** DATA **
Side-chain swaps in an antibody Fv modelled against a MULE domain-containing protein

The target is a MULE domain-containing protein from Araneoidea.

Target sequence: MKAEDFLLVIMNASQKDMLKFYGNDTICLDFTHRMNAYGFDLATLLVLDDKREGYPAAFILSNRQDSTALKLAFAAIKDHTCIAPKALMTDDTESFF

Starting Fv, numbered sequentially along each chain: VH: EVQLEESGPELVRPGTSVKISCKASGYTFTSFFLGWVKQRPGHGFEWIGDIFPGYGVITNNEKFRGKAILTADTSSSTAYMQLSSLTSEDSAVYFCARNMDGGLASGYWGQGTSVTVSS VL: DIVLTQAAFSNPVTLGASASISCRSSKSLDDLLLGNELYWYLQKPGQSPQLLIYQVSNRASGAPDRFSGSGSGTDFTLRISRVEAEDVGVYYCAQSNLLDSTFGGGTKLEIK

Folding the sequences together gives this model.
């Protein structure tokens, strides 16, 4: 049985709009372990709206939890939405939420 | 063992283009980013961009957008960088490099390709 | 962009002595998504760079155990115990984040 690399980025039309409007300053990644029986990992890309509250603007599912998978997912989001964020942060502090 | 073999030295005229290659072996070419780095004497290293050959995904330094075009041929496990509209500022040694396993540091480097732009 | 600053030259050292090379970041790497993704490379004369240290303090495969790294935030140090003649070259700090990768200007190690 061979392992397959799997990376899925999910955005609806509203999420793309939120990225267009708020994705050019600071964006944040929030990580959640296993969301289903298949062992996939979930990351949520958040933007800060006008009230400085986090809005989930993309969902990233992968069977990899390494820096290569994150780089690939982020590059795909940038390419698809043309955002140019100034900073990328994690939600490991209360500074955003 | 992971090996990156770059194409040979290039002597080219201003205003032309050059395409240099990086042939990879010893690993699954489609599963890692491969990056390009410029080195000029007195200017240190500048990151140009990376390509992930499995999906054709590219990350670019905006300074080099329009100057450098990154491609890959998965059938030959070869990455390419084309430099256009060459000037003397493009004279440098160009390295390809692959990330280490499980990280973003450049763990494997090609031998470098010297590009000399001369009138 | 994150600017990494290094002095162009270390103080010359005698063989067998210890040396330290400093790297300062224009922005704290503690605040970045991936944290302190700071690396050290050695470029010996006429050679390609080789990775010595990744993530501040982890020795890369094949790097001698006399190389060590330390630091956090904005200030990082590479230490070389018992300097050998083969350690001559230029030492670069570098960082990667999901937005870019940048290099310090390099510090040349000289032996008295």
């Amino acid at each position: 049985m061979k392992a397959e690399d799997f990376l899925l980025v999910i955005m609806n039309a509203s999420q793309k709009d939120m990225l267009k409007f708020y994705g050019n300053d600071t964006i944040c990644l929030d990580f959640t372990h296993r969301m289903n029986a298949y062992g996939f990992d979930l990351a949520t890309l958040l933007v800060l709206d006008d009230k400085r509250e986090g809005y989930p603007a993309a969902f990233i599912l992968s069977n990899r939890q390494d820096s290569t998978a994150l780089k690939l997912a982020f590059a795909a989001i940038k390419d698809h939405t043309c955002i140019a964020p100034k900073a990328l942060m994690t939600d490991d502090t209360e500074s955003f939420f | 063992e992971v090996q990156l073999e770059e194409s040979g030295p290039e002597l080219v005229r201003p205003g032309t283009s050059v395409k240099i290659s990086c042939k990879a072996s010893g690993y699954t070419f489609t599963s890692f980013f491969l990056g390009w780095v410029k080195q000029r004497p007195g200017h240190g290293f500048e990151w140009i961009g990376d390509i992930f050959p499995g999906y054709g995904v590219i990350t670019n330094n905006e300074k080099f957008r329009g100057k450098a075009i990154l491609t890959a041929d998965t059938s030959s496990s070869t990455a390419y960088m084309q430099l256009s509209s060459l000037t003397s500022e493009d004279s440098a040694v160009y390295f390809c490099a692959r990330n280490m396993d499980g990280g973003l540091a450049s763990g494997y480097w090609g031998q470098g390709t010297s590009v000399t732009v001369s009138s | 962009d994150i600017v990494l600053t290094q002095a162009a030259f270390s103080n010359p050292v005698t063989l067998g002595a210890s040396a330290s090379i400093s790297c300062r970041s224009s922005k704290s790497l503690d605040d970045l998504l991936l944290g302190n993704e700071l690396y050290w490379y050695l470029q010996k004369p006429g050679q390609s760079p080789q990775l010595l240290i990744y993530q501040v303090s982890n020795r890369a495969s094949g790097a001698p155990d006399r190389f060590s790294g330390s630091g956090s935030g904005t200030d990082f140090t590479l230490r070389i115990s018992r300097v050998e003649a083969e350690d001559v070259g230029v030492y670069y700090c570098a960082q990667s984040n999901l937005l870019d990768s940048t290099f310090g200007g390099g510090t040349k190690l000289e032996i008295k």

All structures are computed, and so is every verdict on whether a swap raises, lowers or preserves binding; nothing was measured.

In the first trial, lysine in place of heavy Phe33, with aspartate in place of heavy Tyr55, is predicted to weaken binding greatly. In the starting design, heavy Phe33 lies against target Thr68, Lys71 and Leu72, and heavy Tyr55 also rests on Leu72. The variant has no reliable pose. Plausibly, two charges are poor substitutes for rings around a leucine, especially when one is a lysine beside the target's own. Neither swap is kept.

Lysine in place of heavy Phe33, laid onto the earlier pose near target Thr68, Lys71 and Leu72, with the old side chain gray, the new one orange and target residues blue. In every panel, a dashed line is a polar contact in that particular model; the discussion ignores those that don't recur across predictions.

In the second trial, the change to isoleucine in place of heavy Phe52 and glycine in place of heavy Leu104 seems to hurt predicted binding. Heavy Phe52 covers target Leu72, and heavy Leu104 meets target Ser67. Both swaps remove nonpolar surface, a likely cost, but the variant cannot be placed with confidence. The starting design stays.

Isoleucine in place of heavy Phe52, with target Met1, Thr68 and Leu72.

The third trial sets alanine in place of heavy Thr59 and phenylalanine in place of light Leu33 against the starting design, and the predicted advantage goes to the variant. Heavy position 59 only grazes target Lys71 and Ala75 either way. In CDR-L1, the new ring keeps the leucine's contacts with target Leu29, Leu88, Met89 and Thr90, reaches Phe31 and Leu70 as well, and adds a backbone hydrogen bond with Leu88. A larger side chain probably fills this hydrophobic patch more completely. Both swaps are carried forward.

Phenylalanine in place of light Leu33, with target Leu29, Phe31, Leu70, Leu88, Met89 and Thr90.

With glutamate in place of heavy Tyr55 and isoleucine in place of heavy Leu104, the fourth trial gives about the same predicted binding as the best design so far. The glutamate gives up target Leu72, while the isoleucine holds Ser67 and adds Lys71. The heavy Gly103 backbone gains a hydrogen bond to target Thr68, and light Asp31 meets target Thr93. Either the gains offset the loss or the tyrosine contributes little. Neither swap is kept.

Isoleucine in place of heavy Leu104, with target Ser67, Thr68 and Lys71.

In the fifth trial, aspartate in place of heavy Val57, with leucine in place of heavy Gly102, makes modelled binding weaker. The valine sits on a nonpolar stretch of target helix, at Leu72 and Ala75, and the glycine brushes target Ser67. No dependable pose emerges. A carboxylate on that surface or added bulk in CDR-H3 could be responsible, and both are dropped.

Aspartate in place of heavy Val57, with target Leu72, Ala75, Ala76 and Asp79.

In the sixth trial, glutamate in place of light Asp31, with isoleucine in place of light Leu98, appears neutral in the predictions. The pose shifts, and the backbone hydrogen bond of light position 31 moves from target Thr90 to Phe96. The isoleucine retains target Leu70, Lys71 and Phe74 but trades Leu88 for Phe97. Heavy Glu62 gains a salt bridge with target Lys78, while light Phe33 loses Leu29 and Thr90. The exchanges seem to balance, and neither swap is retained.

** WHAT THIS TASK INVOLVES **
Leaving every word in place, output the whole listing above.

** WRITTEN REPLY **
Side-chain swaps in an antibody Fv modelled against a MULE domain-containing protein

The target is a MULE domain-containing protein from Araneoidea.

Target sequence: MKAEDFLLVIMNASQKDMLKFYGNDTICLDFTHRMNAYGFDLATLLVLDDKREGYPAAFILSNRQDSTALKLAFAAIKDHTCIAPKALMTDDTESFF

Starting Fv, numbered sequentially along each chain: VH: EVQLEESGPELVRPGTSVKISCKASGYTFTSFFLGWVKQRPGHGFEWIGDIFPGYGVITNNEKFRGKAILTADTSSSTAYMQLSSLTSEDSAVYFCARNMDGGLASGYWGQGTSVTVSS VL: DIVLTQAAFSNPVTLGASASISCRSSKSLDDLLLGNELYWYLQKPGQSPQLLIYQVSNRASGAPDRFSGSGSGTDFTLRISRVEAEDVGVYYCAQSNLLDSTFGGGTKLEIK

Folding the sequences together gives this model.
């Protein structure tokens, strides 16, 4: 049985709009372990709206939890939405939420 | 063992283009980013961009957008960088490099390709 | 962009002595998504760079155990115990984040 690399980025039309409007300053990644029986990992890309509250603007599912998978997912989001964020942060502090 | 073999030295005229290659072996070419780095004497290293050959995904330094075009041929496990509209500022040694396993540091480097732009 | 600053030259050292090379970041790497993704490379004369240290303090495969790294935030140090003649070259700090990768200007190690 061979392992397959799997990376899925999910955005609806509203999420793309939120990225267009708020994705050019600071964006944040929030990580959640296993969301289903298949062992996939979930990351949520958040933007800060006008009230400085986090809005989930993309969902990233992968069977990899390494820096290569994150780089690939982020590059795909940038390419698809043309955002140019100034900073990328994690939600490991209360500074955003 | 992971090996990156770059194409040979290039002597080219201003205003032309050059395409240099990086042939990879010893690993699954489609599963890692491969990056390009410029080195000029007195200017240190500048990151140009990376390509992930499995999906054709590219990350670019905006300074080099329009100057450098990154491609890959998965059938030959070869990455390419084309430099256009060459000037003397493009004279440098160009390295390809692959990330280490499980990280973003450049763990494997090609031998470098010297590009000399001369009138 | 994150600017990494290094002095162009270390103080010359005698063989067998210890040396330290400093790297300062224009922005704290503690605040970045991936944290302190700071690396050290050695470029010996006429050679390609080789990775010595990744993530501040982890020795890369094949790097001698006399190389060590330390630091956090904005200030990082590479230490070389018992300097050998083969350690001559230029030492670069570098960082990667999901937005870019940048290099310090390099510090040349000289032996008295």
């Amino acid at each position: 049985m061979k392992a397959e690399d799997f990376l899925l980025v999910i955005m609806n039309a509203s999420q793309k709009d939120m990225l267009k409007f708020y994705g050019n300053d600071t964006i944040c990644l929030d990580f959640t372990h296993r969301m289903n029986a298949y062992g996939f990992d979930l990351a949520t890309l958040l933007v800060l709206d006008d009230k400085r509250e986090g809005y989930p603007a993309a969902f990233i599912l992968s069977n990899r939890q390494d820096s290569t998978a994150l780089k690939l997912a982020f590059a795909a989001i940038k390419d698809h939405t043309c955002i140019a964020p100034k900073a990328l942060m994690t939600d490991d502090t209360e500074s955003f939420f | 063992e992971v090996q990156l073999e770059e194409s040979g030295p290039e002597l080219v005229r201003p205003g032309t283009s050059v395409k240099i290659s990086c042939k990879a072996s010893g690993y699954t070419f489609t599963s890692f980013f491969l990056g390009w780095v410029k080195q000029r004497p007195g200017h240190g290293f500048e990151w140009i961009g990376d390509i992930f050959p499995g999906y054709g995904v590219i990350t670019n330094n905006e300074k080099f957008r329009g100057k450098a075009i990154l491609t890959a041929d998965t059938s030959s496990s070869t990455a390419y960088m084309q430099l256009s509209s060459l000037t003397s500022e493009d004279s440098a040694v160009y390295f390809c490099a692959r990330n280490m396993d499980g990280g973003l540091a450049s763990g494997y480097w090609g031998q470098g390709t010297s590009v000399t732009v001369s009138s | 962009d994150i600017v990494l600053t290094q002095a162009a030259f270390s103080n010359p050292v005698t063989l067998g002595a210890s040396a330290s090379i400093s790297c300062r970041s224009s922005k704290s790497l503690d605040d970045l998504l991936l944290g302190n993704e700071l690396y050290w490379y050695l470029q010996k004369p006429g050679q390609s760079p080789q990775l010595l240290i990744y993530q501040v303090s982890n020795r890369a495969s094949g790097a001698p155990d006399r190389f060590s790294g330390s630091g956090s935030g904005t200030d990082f140090t590479l230490r070389i115990s018992r300097v050998e003649a083969e350690d001559v070259g230029v030492y670069y700090c570098a960082q990667s984040n999901l937005l870019d990768s940048t290099f310090g200007g390099g510090t040349k190690l000289e032996i008295k």

All structures are computed, and so is every verdict on whether a swap raises, lowers or preserves binding; nothing was measured.

In the first trial, lysine in place of heavy Phe33, with aspartate in place of heavy Tyr55, is predicted to weaken binding greatly. In the starting design, heavy Phe33 lies against target Thr68, Lys71 and Leu72, and heavy Tyr55 also rests on Leu72. The variant has no reliable pose. Plausibly, two charges are poor substitutes for rings around a leucine, especially when one is a lysine beside the target's own. Neither swap is kept.

Lysine in place of heavy Phe33, laid onto the earlier pose near target Thr68, Lys71 and Leu72, with the old side chain gray, the new one orange and target residues blue. In every panel, a dashed line is a polar contact in that particular model; the discussion ignores those that don't recur across predictions.

In the second trial, the change to isoleucine in place of heavy Phe52 and glycine in place of heavy Leu104 seems to hurt predicted binding. Heavy Phe52 covers target Leu72, and heavy Leu104 meets target Ser67. Both swaps remove nonpolar surface, a likely cost, but the variant cannot be placed with confidence. The starting design stays.

Isoleucine in place of heavy Phe52, with target Met1, Thr68 and Leu72.

The third trial sets alanine in place of heavy Thr59 and phenylalanine in place of light Leu33 against the starting design, and the predicted advantage goes to the variant. Heavy position 59 only grazes target Lys71 and Ala75 either way. In CDR-L1, the new ring keeps the leucine's contacts with target Leu29, Leu88, Met89 and Thr90, reaches Phe31 and Leu70 as well, and adds a backbone hydrogen bond with Leu88. A larger side chain probably fills this hydrophobic patch more completely. Both swaps are carried forward.

Phenylalanine in place of light Leu33, with target Leu29, Phe31, Leu70, Leu88, Met89 and Thr90.

With glutamate in place of heavy Tyr55 and isoleucine in place of heavy Leu104, the fourth trial gives about the same predicted binding as the best design so far. The glutamate gives up target Leu72, while the isoleucine holds Ser67 and adds Lys71. The heavy Gly103 backbone gains a hydrogen bond to target Thr68, and light Asp31 meets target Thr93. Either the gains offset the loss or the tyrosine contributes little. Neither swap is kept.

Isoleucine in place of heavy Leu104, with target Ser67, Thr68 and Lys71.

In the fifth trial, aspartate in place of heavy Val57, with leucine in place of heavy Gly102, makes modelled binding weaker. The valine sits on a nonpolar stretch of target helix, at Leu72 and Ala75, and the glycine brushes target Ser67. No dependable pose emerges. A carboxylate on that surface or added bulk in CDR-H3 could be responsible, and both are dropped.

Aspartate in place of heavy Val57, with target Leu72, Ala75, Ala76 and Asp79.

In the sixth trial, glutamate in place of light Asp31, with isoleucine in place of light Leu98, appears neutral in the predictions. The pose shifts, and the backbone hydrogen bond of light position 31 moves from target Thr90 to Phe96. The isoleucine retains target Leu70, Lys71 and Phe74 but trades Leu88 for Phe97. Heavy Glu62 gains a salt bridge with target Lys78, while light Phe33 loses Leu29 and Thr90. The exchanges seem to balance, and neither swap is retained.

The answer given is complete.